**ACTIVITY:** Count how many lines of the material contain the string "neither", then give that number and nothing more.

**INFORMATION SUPPLIED:**

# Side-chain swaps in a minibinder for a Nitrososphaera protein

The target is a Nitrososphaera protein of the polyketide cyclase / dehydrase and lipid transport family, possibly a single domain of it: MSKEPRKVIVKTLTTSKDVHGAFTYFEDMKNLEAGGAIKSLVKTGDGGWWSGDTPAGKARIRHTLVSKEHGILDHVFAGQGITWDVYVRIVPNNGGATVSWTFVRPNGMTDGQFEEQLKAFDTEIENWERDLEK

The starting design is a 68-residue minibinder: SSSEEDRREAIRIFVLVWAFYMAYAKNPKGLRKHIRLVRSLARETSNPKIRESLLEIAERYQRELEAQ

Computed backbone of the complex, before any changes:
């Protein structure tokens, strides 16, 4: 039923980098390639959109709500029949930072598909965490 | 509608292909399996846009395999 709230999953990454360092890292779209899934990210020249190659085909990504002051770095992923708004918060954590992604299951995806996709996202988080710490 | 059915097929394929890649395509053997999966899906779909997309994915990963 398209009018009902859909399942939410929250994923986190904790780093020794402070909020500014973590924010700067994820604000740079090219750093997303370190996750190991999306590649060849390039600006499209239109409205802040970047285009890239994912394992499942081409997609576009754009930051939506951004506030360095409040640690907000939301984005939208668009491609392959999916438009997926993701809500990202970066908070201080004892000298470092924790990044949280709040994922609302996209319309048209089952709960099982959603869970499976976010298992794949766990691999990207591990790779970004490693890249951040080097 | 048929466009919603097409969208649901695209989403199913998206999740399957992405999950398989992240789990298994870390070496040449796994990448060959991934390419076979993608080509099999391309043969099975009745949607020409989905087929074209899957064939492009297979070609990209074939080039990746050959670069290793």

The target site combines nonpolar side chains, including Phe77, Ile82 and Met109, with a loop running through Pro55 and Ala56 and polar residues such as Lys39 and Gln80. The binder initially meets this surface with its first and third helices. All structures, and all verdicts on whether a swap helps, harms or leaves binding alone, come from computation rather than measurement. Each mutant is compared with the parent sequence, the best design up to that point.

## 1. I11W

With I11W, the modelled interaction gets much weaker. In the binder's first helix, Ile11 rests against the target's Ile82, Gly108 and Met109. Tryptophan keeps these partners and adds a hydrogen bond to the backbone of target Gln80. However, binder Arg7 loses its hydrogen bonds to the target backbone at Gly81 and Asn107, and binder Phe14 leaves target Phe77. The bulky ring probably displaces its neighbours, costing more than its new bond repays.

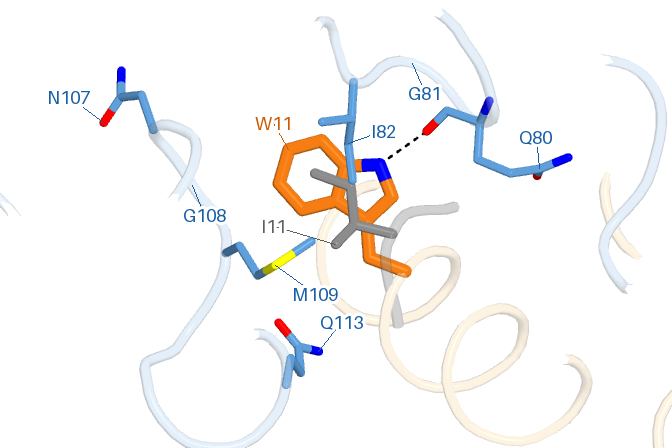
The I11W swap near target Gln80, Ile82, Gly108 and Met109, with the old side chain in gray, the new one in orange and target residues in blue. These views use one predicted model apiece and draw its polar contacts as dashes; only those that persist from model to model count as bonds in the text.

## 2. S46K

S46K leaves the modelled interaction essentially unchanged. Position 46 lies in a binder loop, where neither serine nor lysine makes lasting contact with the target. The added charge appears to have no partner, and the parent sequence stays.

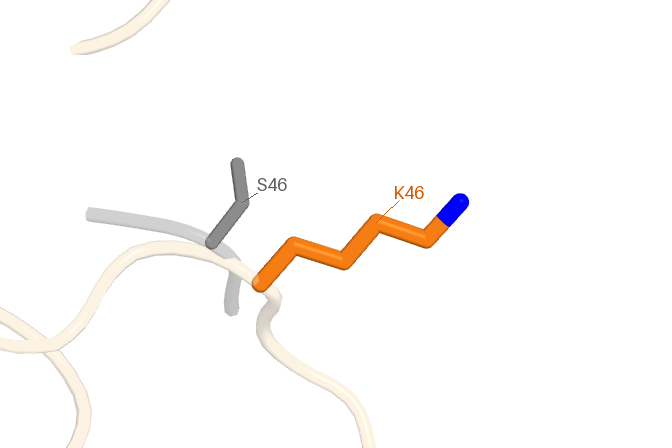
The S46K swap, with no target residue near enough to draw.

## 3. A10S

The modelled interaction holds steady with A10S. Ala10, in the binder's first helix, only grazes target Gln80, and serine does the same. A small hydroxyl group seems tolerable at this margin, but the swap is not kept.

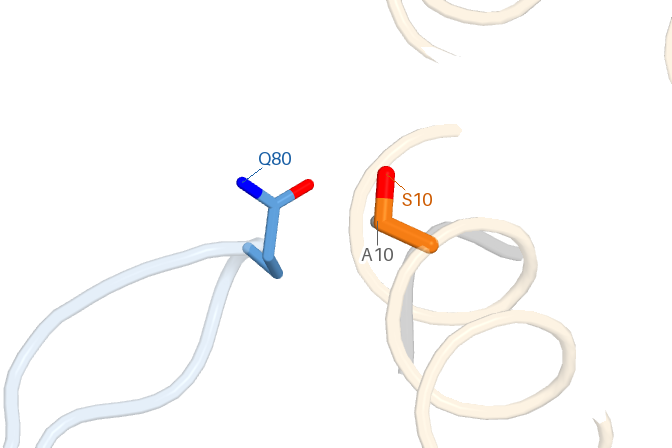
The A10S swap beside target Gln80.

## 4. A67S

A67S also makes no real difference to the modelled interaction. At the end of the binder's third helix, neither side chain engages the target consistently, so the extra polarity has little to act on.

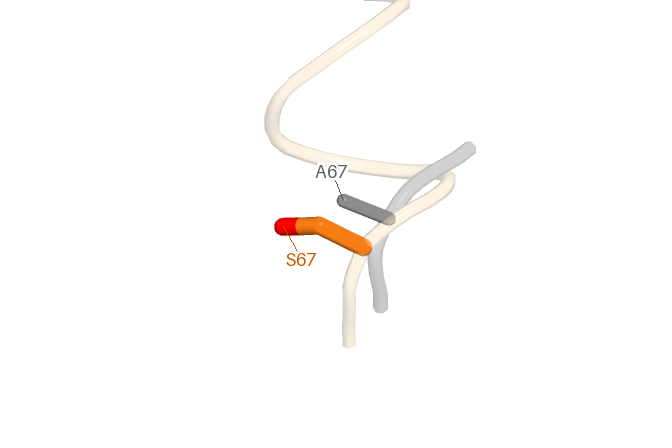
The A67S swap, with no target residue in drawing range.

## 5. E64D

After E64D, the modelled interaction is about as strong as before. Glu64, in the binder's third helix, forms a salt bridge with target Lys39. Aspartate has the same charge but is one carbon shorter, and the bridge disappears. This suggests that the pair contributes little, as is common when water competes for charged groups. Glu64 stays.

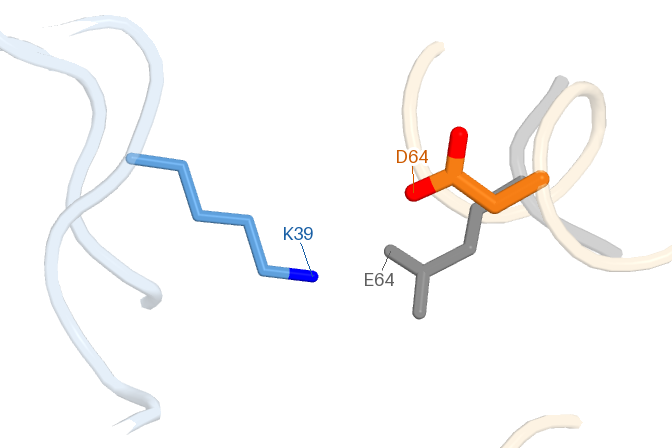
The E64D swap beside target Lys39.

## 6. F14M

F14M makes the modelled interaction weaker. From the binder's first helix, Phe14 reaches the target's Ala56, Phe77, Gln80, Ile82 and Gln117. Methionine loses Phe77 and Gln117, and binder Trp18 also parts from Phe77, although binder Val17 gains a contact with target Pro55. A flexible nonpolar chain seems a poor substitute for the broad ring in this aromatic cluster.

**EXERCISE SOLUTION:** 2